Problem details: Return all lines from the listing below in which "bacterial" appears.

Data:
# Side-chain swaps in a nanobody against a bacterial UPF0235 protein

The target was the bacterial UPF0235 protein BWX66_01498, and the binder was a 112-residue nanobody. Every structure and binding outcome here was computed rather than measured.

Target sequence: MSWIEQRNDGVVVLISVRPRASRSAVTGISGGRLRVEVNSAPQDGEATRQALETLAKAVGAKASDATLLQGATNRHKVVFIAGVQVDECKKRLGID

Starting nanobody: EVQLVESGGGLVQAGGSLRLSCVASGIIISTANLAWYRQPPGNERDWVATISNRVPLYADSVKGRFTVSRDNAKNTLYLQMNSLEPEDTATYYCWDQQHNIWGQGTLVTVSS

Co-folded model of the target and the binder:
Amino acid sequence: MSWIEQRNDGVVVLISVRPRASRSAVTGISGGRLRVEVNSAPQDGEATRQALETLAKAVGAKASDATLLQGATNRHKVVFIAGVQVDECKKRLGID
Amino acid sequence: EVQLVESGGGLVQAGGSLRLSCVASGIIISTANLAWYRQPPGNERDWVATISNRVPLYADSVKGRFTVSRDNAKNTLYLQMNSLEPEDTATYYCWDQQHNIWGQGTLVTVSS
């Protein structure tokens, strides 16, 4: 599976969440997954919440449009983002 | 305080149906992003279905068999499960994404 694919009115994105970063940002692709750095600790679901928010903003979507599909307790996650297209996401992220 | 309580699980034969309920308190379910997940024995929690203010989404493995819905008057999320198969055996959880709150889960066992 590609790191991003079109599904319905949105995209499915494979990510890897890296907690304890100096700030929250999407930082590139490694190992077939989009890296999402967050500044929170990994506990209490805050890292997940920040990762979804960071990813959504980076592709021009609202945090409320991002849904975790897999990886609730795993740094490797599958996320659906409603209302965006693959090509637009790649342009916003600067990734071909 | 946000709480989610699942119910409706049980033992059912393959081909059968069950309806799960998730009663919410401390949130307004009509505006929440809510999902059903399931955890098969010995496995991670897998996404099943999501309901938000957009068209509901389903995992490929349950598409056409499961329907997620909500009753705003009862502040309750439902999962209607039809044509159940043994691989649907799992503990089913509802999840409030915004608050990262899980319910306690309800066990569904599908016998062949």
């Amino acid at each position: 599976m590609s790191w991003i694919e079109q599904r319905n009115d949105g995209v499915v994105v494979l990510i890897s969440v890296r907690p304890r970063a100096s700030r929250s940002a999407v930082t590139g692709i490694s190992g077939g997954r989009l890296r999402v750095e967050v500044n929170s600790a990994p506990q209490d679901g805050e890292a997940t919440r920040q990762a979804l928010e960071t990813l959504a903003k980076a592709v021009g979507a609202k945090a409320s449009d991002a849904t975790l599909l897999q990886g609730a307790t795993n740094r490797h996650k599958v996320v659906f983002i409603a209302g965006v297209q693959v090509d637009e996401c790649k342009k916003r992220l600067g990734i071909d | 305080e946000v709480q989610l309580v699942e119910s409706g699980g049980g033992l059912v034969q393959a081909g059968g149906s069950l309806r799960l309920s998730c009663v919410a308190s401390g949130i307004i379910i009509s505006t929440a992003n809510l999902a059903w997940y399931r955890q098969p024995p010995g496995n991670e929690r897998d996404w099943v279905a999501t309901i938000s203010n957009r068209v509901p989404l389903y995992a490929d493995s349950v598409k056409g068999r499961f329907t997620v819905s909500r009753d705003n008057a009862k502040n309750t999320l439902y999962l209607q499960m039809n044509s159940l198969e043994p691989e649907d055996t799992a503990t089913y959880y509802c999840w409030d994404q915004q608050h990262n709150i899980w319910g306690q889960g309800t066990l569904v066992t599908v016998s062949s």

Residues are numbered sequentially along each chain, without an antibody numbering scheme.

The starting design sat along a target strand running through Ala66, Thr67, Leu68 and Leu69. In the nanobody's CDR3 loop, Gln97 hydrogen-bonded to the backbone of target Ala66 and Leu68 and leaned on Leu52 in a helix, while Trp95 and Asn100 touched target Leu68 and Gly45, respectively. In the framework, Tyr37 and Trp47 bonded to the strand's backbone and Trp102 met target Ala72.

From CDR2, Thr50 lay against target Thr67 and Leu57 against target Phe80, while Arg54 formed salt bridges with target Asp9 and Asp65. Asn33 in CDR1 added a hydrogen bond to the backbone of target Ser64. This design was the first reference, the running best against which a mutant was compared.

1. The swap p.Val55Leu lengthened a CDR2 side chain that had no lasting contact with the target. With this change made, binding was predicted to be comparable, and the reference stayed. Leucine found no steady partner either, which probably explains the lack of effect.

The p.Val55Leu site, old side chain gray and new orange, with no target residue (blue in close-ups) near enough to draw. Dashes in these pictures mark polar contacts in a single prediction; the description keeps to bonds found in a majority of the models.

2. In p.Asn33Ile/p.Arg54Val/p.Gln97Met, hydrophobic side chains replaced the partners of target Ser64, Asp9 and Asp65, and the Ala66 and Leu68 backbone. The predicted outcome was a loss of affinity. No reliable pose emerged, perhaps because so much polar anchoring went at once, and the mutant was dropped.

Solution:
# Side-chain swaps in a nanobody against a bacterial UPF0235 protein
The target was the bacterial UPF0235 protein BWX66_01498, and the binder was a 112-residue nanobody. Every structure and binding outcome here was computed rather than measured.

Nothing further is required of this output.